Only lines containing the string "helices" belong in the answer; copy all of them from the entries.

• **Data to examine**:
*****

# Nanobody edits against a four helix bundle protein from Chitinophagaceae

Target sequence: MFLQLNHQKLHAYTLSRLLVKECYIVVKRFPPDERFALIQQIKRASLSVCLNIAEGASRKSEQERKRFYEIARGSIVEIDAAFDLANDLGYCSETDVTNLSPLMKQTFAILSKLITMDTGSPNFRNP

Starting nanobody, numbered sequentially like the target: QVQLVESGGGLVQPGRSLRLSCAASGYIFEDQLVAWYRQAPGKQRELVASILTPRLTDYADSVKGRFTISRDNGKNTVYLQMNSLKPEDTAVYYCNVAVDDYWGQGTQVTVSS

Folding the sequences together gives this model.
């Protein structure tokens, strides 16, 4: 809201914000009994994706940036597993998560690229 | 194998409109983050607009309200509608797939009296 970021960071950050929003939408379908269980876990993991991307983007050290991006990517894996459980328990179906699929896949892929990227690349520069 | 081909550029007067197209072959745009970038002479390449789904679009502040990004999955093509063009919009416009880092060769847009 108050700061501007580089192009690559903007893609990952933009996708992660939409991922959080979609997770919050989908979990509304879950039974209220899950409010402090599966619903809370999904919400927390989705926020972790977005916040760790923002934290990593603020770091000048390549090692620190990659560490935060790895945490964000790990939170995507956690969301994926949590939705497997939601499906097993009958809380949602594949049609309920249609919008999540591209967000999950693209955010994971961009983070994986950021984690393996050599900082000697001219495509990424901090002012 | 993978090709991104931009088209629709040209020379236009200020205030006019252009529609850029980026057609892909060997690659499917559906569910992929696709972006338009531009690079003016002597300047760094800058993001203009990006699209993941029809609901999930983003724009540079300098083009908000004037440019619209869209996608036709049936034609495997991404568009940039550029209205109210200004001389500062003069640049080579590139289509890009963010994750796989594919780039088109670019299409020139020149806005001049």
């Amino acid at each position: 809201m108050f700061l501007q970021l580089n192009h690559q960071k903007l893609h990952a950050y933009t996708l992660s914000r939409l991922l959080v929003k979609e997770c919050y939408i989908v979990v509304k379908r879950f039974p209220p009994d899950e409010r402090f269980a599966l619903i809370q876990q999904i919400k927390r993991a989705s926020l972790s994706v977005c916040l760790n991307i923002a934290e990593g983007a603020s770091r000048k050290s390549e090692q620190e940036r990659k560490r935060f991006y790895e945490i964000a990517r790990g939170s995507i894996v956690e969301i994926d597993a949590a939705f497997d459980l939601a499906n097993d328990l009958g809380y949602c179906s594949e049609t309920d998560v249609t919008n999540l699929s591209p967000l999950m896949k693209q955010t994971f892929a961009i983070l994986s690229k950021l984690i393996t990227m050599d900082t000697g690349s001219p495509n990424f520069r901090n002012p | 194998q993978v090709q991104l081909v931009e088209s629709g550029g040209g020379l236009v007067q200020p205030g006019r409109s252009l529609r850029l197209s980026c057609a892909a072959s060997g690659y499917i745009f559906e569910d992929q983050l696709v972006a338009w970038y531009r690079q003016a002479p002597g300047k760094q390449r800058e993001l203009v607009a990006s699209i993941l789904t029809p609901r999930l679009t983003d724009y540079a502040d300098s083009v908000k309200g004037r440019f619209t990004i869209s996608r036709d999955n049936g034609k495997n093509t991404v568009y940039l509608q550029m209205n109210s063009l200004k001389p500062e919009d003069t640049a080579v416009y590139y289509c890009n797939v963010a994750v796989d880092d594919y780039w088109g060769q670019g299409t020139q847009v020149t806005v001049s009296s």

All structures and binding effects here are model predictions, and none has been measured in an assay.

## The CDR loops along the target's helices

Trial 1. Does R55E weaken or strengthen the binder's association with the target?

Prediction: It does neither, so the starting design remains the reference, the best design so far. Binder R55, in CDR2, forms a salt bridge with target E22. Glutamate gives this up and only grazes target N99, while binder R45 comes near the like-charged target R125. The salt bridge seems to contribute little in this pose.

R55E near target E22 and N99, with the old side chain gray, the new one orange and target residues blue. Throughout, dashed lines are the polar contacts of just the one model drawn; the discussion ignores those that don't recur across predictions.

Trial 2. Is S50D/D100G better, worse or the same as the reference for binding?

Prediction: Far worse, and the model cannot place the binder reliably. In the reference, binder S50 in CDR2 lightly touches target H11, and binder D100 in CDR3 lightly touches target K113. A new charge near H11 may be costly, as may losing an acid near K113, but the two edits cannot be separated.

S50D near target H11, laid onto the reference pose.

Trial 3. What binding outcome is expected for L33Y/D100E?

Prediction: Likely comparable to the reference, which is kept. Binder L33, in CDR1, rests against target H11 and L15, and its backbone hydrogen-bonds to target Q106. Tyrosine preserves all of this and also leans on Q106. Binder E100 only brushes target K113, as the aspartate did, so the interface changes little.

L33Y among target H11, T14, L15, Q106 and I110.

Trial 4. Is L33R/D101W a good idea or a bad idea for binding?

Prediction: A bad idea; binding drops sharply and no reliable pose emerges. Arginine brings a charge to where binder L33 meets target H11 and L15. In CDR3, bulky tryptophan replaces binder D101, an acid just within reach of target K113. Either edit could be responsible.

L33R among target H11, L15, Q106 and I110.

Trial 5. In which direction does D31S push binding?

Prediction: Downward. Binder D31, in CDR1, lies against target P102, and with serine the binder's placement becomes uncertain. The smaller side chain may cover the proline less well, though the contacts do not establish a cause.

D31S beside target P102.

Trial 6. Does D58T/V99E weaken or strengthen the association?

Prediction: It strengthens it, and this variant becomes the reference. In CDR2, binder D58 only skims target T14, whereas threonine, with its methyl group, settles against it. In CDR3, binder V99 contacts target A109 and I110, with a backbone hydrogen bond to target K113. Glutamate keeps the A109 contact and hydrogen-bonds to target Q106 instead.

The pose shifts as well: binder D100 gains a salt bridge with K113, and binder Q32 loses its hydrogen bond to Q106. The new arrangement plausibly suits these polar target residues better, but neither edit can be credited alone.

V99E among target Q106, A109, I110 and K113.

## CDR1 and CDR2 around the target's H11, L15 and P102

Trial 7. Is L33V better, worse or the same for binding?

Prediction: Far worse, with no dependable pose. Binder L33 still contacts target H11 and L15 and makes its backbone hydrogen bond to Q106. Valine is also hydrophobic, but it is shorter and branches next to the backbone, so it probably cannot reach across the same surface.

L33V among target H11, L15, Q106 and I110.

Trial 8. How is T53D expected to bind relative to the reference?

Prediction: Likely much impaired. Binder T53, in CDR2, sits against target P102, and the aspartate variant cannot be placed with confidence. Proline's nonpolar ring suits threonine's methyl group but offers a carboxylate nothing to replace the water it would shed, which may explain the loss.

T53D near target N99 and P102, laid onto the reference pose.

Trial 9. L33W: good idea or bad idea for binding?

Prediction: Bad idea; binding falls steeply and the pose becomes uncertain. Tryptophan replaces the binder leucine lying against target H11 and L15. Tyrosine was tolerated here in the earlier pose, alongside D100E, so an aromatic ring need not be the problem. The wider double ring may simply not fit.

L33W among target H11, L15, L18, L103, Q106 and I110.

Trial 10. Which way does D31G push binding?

*****

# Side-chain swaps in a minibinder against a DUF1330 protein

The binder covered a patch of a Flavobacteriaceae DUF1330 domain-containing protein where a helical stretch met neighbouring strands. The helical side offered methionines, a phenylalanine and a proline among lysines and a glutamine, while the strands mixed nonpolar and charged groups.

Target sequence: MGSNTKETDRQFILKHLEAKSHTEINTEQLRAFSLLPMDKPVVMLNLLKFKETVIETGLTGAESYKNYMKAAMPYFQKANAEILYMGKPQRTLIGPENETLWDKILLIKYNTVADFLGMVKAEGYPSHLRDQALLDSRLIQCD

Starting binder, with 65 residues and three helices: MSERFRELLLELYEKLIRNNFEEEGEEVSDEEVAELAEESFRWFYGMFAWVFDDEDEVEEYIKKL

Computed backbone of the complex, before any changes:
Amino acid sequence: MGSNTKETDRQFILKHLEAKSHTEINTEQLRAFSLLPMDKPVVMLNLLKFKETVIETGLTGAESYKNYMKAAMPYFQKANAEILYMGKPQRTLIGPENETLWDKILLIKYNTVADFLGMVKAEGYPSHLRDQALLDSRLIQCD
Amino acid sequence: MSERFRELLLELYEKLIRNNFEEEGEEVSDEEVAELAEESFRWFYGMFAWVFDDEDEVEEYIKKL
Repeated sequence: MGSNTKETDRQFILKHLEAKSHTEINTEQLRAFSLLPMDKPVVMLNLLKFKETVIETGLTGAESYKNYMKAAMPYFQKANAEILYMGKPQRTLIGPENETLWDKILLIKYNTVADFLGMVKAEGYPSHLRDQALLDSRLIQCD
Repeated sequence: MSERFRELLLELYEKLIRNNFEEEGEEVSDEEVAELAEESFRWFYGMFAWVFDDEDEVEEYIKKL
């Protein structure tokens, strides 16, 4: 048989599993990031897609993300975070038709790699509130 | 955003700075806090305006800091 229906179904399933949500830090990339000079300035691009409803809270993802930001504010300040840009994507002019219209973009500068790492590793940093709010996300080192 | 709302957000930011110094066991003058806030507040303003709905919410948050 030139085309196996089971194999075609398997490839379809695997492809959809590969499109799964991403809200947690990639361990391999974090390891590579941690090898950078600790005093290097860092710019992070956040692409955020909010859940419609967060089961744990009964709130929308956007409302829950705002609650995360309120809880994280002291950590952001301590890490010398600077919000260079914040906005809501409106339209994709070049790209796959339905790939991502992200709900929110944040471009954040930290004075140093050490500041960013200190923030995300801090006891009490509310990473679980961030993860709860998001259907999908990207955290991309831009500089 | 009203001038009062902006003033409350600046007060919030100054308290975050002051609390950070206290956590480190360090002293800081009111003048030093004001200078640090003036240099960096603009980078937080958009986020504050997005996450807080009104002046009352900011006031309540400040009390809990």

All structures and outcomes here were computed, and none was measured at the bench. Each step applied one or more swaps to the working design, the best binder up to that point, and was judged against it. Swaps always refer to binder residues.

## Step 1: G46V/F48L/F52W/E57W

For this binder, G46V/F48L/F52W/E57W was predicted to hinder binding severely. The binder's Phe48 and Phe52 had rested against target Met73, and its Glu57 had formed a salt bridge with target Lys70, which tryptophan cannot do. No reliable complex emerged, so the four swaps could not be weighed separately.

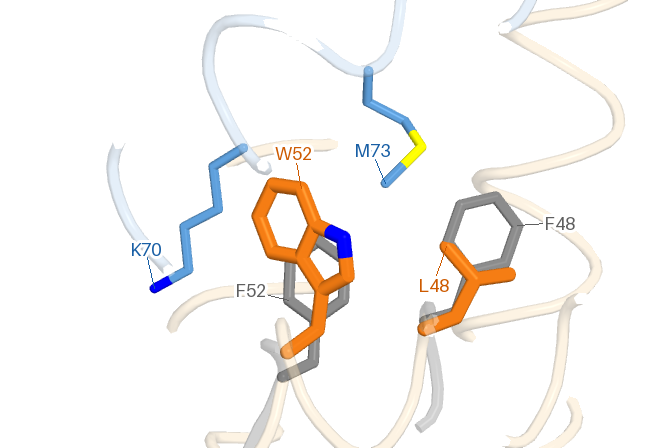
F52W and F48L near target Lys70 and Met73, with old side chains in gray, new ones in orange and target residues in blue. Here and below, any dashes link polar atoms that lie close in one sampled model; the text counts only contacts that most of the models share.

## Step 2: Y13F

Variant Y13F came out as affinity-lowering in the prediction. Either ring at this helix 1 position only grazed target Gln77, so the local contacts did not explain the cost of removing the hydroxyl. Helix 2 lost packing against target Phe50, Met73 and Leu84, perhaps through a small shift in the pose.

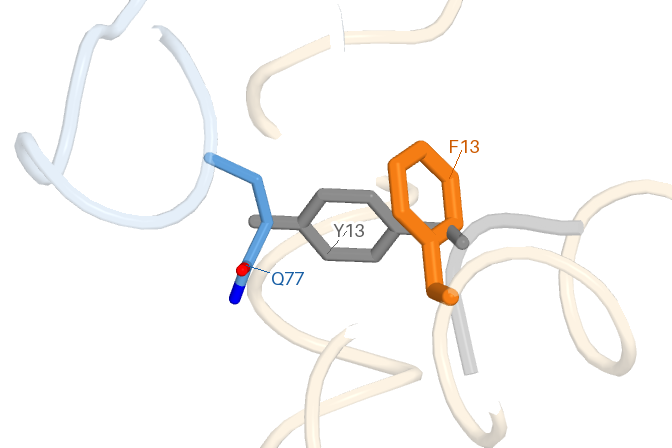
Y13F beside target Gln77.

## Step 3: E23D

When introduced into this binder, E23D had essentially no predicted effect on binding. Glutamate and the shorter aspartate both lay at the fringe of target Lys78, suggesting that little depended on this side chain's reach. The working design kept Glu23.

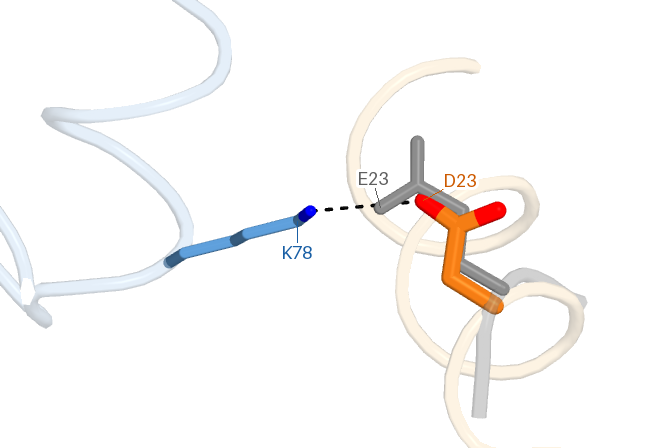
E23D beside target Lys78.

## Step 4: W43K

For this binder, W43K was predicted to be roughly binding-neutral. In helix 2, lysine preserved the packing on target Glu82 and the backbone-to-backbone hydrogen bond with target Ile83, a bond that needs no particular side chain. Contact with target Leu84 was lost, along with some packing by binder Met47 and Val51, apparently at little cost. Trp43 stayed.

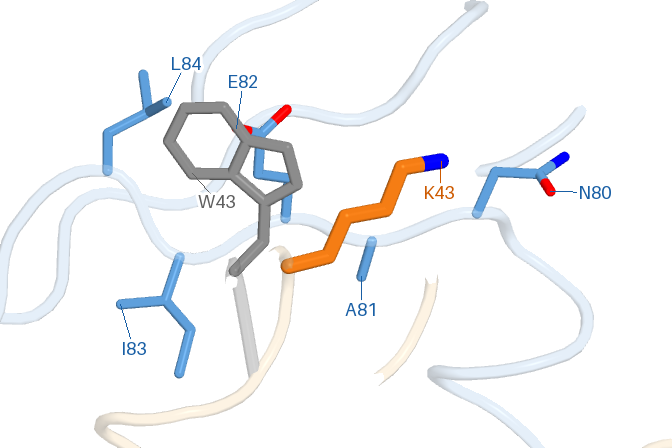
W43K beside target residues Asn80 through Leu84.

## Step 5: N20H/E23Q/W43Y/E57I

*****

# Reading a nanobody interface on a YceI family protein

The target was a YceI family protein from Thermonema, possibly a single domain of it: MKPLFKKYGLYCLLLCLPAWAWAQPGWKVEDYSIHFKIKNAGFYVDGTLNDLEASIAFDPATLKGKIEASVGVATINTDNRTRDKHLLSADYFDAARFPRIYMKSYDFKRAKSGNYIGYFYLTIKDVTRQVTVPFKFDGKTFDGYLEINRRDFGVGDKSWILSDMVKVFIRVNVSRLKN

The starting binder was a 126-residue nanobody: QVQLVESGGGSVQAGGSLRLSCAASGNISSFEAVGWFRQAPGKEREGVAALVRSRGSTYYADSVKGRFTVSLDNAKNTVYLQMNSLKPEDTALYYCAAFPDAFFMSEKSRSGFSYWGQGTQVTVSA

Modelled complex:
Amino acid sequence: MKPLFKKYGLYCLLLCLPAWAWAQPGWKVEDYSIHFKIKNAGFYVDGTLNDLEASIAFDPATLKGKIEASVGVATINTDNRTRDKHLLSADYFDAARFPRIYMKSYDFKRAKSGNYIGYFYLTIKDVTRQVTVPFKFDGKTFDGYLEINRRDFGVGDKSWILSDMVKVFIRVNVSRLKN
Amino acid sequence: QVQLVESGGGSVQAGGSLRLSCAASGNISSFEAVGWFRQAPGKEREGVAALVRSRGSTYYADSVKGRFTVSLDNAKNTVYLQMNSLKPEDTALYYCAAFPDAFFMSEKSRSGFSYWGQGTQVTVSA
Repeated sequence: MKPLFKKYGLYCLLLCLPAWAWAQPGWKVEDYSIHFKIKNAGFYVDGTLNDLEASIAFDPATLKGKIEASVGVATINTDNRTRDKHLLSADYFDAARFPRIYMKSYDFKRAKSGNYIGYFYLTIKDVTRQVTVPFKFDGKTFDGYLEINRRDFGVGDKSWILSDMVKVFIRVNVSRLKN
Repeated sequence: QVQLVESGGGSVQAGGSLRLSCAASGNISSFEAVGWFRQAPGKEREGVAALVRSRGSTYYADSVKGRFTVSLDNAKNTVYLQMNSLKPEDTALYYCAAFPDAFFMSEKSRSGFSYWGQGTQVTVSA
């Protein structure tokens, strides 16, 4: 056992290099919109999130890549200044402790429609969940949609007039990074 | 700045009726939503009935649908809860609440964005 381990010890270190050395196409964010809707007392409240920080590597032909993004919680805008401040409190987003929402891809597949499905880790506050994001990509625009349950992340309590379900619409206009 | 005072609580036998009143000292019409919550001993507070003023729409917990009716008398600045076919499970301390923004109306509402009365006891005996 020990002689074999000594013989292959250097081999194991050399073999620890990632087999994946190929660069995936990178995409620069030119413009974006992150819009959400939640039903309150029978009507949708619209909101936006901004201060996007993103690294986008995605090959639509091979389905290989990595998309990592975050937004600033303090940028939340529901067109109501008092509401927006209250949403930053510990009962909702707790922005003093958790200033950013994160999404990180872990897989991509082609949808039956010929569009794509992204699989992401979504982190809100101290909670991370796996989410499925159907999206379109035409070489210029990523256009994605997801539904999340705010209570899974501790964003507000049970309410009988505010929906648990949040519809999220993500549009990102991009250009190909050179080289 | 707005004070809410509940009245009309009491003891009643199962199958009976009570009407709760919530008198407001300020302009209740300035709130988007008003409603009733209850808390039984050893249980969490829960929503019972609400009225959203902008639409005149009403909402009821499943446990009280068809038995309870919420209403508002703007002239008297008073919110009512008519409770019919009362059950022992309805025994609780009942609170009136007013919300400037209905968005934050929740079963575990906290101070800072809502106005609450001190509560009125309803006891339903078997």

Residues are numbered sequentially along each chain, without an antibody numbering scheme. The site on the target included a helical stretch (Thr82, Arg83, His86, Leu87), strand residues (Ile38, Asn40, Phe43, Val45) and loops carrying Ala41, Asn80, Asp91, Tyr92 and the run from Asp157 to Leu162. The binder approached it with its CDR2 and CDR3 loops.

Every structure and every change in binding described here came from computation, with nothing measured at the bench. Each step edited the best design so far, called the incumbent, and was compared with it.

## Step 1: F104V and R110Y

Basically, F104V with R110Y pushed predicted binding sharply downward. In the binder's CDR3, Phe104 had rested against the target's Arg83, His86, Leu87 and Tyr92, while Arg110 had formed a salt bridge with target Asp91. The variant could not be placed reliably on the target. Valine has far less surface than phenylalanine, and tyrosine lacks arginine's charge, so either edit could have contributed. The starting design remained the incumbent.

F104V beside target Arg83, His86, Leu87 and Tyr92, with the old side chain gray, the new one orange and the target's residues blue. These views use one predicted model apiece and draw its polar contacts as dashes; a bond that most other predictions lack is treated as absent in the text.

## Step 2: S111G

*****

• **Task solution**:
## The CDR loops along the target's helices
Starting binder, with 65 residues and three helices: MSERFRELLLELYEKLIRNNFEEEGEEVSDEEVAELAEESFRWFYGMFAWVFDDEDEVEEYIKKL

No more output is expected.